# Brief
When you reach the line with "T61F and S53T" in the listing below, transcribe it and each line after it up to and including the line with "F25L near target Gly118, Leu119 and Ala120.", exactly and with nothing else.

# Dataset entries
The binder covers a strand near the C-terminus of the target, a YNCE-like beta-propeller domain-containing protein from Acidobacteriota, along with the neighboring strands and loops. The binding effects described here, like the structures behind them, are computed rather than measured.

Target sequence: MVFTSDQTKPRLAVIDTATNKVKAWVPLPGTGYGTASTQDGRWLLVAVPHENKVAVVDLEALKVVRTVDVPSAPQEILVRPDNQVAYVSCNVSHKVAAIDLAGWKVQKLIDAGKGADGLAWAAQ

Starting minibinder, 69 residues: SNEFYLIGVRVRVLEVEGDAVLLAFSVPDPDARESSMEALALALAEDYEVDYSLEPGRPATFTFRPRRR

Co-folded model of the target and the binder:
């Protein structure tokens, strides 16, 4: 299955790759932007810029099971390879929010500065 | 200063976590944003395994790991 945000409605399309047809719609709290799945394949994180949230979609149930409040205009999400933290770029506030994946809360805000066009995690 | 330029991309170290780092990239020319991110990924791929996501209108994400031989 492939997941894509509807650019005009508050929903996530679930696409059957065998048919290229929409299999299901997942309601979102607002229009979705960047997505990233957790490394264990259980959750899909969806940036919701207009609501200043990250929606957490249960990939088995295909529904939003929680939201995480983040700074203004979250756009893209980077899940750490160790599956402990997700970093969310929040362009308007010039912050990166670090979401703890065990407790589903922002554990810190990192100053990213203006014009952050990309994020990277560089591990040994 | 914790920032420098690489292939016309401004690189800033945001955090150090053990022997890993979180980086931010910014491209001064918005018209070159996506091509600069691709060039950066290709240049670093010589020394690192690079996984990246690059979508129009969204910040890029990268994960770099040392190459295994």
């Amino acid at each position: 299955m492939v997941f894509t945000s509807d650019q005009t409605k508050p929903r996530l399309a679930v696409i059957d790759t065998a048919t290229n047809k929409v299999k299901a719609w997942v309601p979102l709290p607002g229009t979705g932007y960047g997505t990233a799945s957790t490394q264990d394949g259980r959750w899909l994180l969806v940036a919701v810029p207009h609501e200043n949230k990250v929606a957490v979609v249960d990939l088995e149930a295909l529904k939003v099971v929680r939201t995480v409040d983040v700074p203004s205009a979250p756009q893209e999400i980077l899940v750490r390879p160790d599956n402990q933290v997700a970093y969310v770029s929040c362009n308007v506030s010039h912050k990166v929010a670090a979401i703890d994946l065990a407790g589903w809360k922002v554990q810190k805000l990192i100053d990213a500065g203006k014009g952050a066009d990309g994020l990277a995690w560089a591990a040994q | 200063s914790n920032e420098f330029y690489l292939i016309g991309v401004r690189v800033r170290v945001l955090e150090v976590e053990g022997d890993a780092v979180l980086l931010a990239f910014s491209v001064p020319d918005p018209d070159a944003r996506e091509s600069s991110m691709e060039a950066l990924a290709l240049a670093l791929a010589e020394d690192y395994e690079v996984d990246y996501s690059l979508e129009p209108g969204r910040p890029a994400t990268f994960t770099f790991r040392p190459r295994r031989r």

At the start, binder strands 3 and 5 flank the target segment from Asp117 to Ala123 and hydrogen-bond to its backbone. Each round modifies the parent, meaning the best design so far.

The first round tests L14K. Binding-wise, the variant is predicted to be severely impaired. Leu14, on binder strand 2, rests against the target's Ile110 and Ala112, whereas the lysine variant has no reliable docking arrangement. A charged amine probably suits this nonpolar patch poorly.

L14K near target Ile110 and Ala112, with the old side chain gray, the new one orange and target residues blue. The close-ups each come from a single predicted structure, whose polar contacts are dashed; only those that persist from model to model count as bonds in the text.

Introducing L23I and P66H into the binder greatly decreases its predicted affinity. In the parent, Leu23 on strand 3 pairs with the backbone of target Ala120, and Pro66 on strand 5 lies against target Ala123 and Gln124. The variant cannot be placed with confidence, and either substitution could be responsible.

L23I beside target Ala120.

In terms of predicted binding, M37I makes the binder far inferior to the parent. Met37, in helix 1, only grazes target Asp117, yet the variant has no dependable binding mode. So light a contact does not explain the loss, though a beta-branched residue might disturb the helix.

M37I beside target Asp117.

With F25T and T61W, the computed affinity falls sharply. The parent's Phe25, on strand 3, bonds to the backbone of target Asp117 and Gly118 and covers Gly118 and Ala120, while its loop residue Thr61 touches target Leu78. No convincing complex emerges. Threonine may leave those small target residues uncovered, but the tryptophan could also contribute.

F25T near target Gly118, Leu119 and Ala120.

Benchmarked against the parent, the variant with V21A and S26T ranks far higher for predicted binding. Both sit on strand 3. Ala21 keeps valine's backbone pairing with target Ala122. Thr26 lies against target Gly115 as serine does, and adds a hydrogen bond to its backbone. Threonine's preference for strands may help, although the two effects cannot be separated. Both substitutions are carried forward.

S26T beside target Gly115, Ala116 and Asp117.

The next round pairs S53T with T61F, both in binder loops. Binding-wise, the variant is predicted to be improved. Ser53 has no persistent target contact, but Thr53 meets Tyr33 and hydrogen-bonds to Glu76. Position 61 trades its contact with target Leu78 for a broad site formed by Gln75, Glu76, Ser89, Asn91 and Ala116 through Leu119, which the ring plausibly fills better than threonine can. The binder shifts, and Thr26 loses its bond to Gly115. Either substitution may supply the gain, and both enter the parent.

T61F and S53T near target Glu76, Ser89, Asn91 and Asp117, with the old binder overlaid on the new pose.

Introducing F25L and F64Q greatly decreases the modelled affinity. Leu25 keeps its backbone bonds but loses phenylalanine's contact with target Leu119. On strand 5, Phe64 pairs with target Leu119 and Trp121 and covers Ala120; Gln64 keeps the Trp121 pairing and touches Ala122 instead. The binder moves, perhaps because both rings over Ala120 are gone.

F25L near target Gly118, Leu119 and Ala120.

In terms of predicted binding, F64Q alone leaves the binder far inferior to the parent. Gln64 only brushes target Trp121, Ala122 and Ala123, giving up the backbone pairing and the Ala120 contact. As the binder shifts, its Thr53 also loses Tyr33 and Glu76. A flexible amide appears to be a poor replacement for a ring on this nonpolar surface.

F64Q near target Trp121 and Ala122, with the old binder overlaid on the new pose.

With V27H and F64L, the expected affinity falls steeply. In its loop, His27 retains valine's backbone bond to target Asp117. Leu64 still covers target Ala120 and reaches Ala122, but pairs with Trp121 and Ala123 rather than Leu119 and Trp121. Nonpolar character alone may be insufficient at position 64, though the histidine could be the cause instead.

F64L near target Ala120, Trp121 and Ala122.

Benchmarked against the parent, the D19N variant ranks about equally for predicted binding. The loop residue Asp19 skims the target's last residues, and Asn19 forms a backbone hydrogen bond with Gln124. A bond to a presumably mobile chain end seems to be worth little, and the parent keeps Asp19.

# Your response
T61F and S53T near target Glu76, Ser89, Asn91 and Asp117, with the old binder overlaid on the new pose.

Introducing F25L and F64Q greatly decreases the modelled affinity. Leu25 keeps its backbone bonds but loses phenylalanine's contact with target Leu119. On strand 5, Phe64 pairs with target Leu119 and Trp121 and covers Ala120; Gln64 keeps the Trp121 pairing and touches Ala122 instead. The binder moves, perhaps because both rings over Ala120 are gone.

F25L near target Gly118, Leu119 and Ala120.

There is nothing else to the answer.